(Stored items)
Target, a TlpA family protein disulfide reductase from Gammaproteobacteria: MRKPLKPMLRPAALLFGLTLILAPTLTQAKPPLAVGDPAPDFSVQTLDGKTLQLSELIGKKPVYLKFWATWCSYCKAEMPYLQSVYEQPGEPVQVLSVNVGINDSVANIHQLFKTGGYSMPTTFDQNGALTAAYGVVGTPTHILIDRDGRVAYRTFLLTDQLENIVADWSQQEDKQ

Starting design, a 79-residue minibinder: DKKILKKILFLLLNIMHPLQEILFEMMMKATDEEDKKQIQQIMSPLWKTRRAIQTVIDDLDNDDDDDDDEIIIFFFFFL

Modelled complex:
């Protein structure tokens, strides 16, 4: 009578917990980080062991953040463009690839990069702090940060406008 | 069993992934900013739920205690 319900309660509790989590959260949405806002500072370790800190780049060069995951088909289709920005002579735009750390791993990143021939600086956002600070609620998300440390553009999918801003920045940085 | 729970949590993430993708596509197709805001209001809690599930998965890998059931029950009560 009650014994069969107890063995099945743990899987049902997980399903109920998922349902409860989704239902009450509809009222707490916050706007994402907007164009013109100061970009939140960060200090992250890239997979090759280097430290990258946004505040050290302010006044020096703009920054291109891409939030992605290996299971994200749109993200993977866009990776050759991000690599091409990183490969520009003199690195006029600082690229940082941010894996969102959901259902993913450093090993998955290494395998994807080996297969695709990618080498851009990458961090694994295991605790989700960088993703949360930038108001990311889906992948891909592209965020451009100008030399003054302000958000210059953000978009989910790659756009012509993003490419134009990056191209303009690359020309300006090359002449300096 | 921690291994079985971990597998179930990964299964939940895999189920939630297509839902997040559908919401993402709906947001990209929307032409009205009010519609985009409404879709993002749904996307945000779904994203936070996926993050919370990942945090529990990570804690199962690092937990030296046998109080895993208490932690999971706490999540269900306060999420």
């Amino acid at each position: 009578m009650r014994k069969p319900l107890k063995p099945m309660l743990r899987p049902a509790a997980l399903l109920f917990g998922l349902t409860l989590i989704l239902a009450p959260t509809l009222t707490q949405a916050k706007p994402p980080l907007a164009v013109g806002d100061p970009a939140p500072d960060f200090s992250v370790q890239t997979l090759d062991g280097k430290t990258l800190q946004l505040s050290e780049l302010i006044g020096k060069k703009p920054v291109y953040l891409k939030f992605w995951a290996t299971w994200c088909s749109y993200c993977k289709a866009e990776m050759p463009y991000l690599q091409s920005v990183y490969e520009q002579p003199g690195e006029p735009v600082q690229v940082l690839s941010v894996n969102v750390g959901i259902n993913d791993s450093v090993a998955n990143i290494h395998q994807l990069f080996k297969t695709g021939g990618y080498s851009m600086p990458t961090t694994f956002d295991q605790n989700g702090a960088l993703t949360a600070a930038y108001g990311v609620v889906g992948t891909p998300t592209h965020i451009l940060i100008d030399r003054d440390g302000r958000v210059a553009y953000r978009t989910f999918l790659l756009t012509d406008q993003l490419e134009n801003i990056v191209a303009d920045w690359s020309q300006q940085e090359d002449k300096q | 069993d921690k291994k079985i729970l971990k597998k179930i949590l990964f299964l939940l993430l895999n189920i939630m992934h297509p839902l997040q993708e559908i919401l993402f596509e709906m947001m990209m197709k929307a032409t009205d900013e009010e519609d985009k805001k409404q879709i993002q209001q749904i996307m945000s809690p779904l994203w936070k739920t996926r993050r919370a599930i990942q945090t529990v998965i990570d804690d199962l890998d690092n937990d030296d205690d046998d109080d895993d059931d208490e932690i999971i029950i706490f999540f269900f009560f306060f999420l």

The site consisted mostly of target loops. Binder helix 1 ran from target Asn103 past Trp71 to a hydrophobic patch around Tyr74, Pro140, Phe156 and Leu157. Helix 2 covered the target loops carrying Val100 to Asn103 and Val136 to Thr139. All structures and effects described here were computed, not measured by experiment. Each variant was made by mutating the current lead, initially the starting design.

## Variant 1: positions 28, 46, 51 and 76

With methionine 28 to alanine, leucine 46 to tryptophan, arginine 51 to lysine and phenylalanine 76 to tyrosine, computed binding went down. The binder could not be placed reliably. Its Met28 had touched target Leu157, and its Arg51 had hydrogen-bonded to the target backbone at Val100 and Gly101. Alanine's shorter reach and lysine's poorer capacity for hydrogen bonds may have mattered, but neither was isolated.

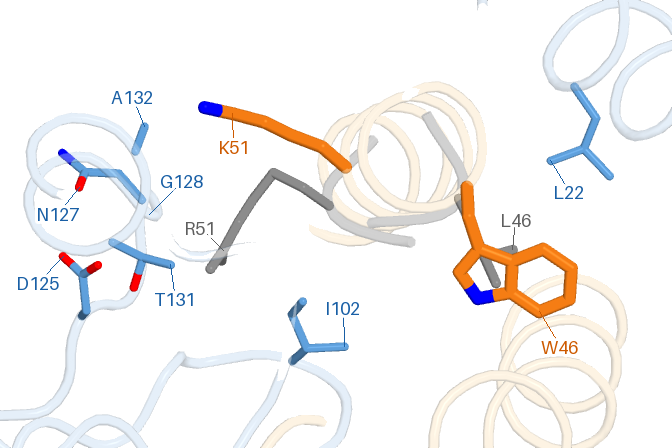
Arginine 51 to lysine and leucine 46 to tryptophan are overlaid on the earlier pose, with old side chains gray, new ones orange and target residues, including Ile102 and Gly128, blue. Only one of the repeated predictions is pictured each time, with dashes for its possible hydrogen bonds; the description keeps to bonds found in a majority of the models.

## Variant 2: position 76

WHAT IS EXPECTED:
Above are the records; copy exactly the lines from the line with "## Variant 1: positions 28, 46, 51 and 76" through the line with "With methionine 28", both included.

REPLY TO THE TASK:
## Variant 1: positions 28, 46, 51 and 76

With methionine 28 to alanine, leucine 46 to tryptophan, arginine 51 to lysine and phenylalanine 76 to tyrosine, computed binding went down. The binder could not be placed reliably. Its Met28 had touched target Leu157, and its Arg51 had hydrogen-bonded to the target backbone at Val100 and Gly101. Alanine's shorter reach and lysine's poorer capacity for hydrogen bonds may have mattered, but neither was isolated.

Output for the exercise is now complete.